Она закрывала меня в старом шифоньере. Это тоже из области пыток холодом. Шифоньер, празднично-желтый, был набит разным пахучим тряпьем, и я, дрожа, лезла в кучу ветоши, как червяк в перегной. Шифоньер стоял на террасе, и могильный холод царил в его недрах.
Иногда мелкие потасовки перерастали в настоящие баталии. Мама садилась на корточки и плакала во время наших драк: “Девочки, вы же покалечите или убьете друг друга”. Она пыталась схватить одну из нас за полу ситцевого халата, когда мы валялись по полу.
Иногда мы мирились, и Люда доверяла мне причесывать свои волосы, делать из них “хвостик”. Тогда я брала большую расческу с колючками на розовом поросячьем брюшке, “массажную”, и осторожно дотрагивалась до ее волос. Заглядывала в лицо: “Не больно?” Она сидела спиной ко мне на детском стульчике и снисходительно повелевала: “Чего боишься-то? Сильней чеши! Главное, чтоб петухов не было!” Давала мне резинку, и я дрожащими ручонками делала сама не знаю что, потея от ответственности.
Когда я рисовала в тетрадке бумажную куклу, то я рисовала свою старшую сестру. И платья, самые лучшие, длинные и пушистые книзу, складывала в шкафчик, сделанный из тетрадки в клеточку. На нем было написано, как на детсадовском, “Люся”.

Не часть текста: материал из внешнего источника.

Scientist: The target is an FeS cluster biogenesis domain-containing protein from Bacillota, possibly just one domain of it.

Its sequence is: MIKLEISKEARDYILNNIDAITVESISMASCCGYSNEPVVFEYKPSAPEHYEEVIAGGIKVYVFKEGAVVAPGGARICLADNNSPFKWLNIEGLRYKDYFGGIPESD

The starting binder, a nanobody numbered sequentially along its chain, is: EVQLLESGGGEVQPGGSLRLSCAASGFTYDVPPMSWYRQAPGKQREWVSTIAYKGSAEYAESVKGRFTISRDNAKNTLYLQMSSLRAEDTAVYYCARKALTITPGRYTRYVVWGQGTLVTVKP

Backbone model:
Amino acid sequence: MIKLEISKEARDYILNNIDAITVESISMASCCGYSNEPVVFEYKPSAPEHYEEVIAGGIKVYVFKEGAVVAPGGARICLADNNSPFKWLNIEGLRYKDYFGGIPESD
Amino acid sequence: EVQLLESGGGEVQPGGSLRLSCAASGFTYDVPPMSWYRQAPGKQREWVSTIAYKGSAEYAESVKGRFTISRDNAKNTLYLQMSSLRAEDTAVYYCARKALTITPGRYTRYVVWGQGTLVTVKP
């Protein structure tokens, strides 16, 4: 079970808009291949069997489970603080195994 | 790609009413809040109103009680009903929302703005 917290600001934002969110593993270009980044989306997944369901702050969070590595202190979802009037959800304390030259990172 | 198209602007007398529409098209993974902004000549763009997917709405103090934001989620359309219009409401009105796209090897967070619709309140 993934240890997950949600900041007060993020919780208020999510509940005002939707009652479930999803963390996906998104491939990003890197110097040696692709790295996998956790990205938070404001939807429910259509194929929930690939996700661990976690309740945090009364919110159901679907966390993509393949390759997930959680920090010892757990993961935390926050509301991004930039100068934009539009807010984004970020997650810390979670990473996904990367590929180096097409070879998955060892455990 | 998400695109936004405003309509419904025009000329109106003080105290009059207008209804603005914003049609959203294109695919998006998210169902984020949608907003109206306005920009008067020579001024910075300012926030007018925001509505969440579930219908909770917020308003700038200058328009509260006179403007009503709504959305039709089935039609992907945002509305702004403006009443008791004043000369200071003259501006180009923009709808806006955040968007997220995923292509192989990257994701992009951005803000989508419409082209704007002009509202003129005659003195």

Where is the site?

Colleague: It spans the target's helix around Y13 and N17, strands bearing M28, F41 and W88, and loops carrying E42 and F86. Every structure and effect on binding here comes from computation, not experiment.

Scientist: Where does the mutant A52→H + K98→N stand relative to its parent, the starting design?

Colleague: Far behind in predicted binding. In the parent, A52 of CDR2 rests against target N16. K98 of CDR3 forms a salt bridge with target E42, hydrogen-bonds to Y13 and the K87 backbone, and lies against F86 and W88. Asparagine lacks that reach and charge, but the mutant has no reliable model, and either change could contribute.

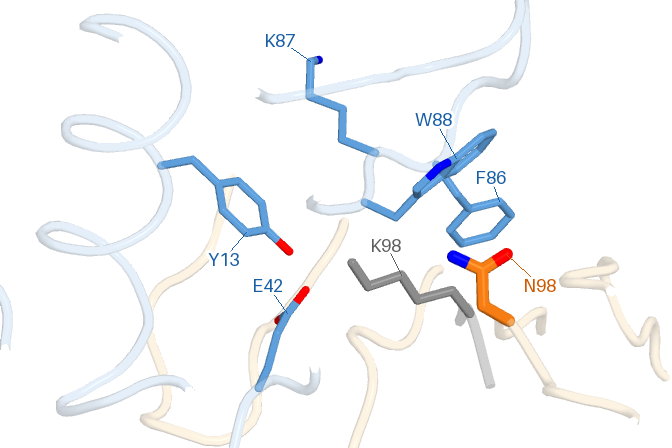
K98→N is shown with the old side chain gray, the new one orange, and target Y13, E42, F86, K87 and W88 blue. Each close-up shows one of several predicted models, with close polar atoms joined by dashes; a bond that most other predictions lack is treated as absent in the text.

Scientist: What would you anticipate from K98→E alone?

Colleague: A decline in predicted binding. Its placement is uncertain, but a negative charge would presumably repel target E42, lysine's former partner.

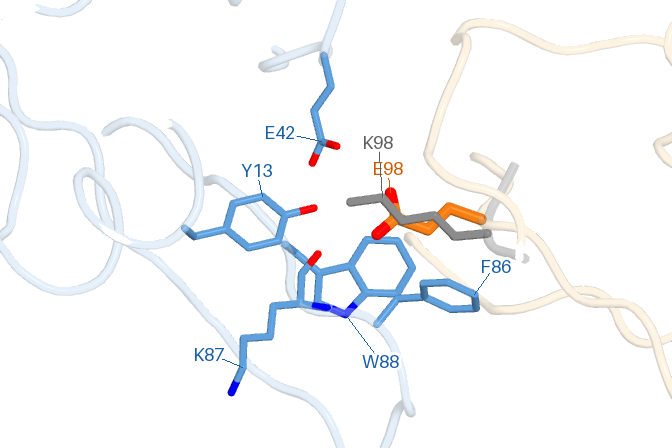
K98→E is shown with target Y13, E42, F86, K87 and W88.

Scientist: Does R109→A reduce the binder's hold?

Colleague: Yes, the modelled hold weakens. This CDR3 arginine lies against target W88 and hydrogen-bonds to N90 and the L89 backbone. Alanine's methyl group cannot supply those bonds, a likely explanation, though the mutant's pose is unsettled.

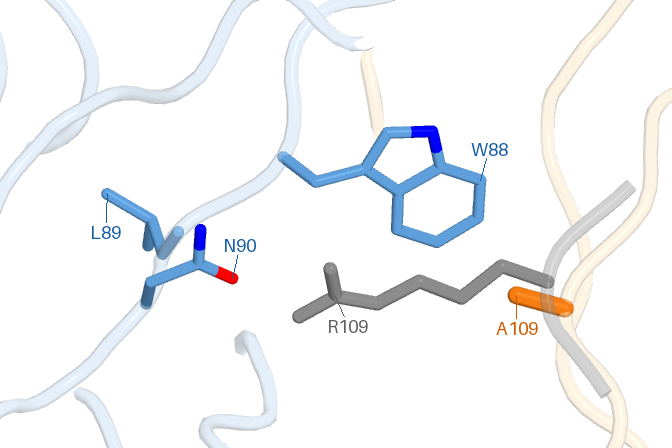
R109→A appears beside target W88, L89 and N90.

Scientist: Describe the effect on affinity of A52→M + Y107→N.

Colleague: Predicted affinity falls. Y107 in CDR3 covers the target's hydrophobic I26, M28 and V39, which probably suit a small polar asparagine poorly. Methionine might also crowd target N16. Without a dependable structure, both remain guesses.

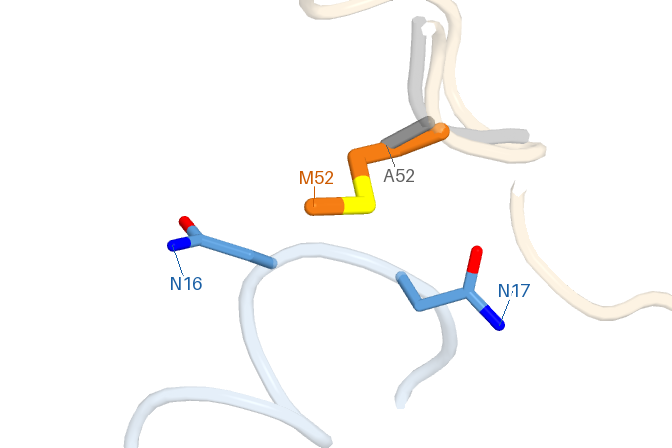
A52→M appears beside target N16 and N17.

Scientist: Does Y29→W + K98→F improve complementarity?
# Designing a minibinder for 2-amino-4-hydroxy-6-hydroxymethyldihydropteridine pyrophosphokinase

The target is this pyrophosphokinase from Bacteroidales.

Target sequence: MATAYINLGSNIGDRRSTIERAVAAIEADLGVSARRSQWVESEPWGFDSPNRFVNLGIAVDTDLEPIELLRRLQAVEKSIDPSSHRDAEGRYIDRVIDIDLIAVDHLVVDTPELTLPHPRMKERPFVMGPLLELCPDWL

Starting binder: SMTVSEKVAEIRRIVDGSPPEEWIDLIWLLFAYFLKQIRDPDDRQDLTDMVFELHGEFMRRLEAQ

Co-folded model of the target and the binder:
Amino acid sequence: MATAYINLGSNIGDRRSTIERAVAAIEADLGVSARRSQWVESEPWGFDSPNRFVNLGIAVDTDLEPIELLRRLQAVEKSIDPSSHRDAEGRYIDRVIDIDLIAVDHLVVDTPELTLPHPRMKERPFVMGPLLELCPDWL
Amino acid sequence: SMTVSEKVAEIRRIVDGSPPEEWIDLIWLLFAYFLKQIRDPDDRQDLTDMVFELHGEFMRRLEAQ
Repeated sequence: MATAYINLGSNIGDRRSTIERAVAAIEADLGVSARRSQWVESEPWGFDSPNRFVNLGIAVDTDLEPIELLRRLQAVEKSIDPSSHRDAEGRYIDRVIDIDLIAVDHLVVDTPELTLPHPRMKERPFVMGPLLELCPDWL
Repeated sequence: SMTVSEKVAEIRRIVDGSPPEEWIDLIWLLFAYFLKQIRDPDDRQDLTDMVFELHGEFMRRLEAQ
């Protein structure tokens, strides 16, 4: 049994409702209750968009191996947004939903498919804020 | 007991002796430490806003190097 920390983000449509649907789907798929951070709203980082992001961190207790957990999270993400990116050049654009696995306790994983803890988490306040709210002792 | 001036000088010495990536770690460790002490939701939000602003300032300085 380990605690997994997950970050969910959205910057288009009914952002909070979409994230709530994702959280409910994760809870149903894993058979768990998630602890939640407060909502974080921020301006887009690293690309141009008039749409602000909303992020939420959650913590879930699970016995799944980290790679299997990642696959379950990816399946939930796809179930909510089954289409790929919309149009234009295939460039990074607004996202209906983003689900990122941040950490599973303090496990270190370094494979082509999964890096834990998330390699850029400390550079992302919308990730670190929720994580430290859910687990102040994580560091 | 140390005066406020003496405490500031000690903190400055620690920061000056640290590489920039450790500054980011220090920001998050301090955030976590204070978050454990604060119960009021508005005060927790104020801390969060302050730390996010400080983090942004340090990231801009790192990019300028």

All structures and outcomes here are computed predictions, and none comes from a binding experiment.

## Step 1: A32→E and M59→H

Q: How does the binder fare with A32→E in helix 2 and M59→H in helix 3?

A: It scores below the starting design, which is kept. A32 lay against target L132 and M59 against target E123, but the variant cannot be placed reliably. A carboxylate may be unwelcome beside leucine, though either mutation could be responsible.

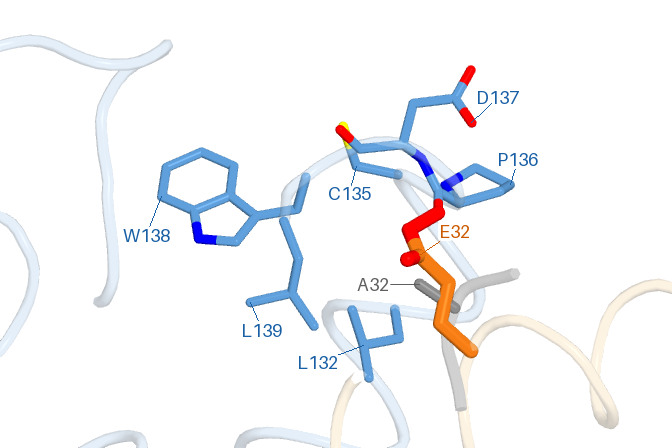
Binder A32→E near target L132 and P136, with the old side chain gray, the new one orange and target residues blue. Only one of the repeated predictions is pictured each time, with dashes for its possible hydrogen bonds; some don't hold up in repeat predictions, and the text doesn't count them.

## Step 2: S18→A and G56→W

Если честно, она была настоящей принцессой, нежной и ранимой. Плакала из-за дворовой соседской собаки: “Ну когда ее уберут, мамочка?” Но никто-никто не слышал этого тоненького голоска.
— Что же мы можем сделать? — пожимала мама плечами. — Она дом охраняет. И на цепи. И вы теть Дусю, что ль, не знаете, скандалистку эту…
Я, проходя мимо реденького соседского забора, не могла удержаться от соблазна: дразнила псину, стараясь попасть огрызком яблока в огненную пасть, и злобный пес взвивался на дыбы, приподнимая будку. Будка была здоровенная: сквозь забор с ней не пролезешь.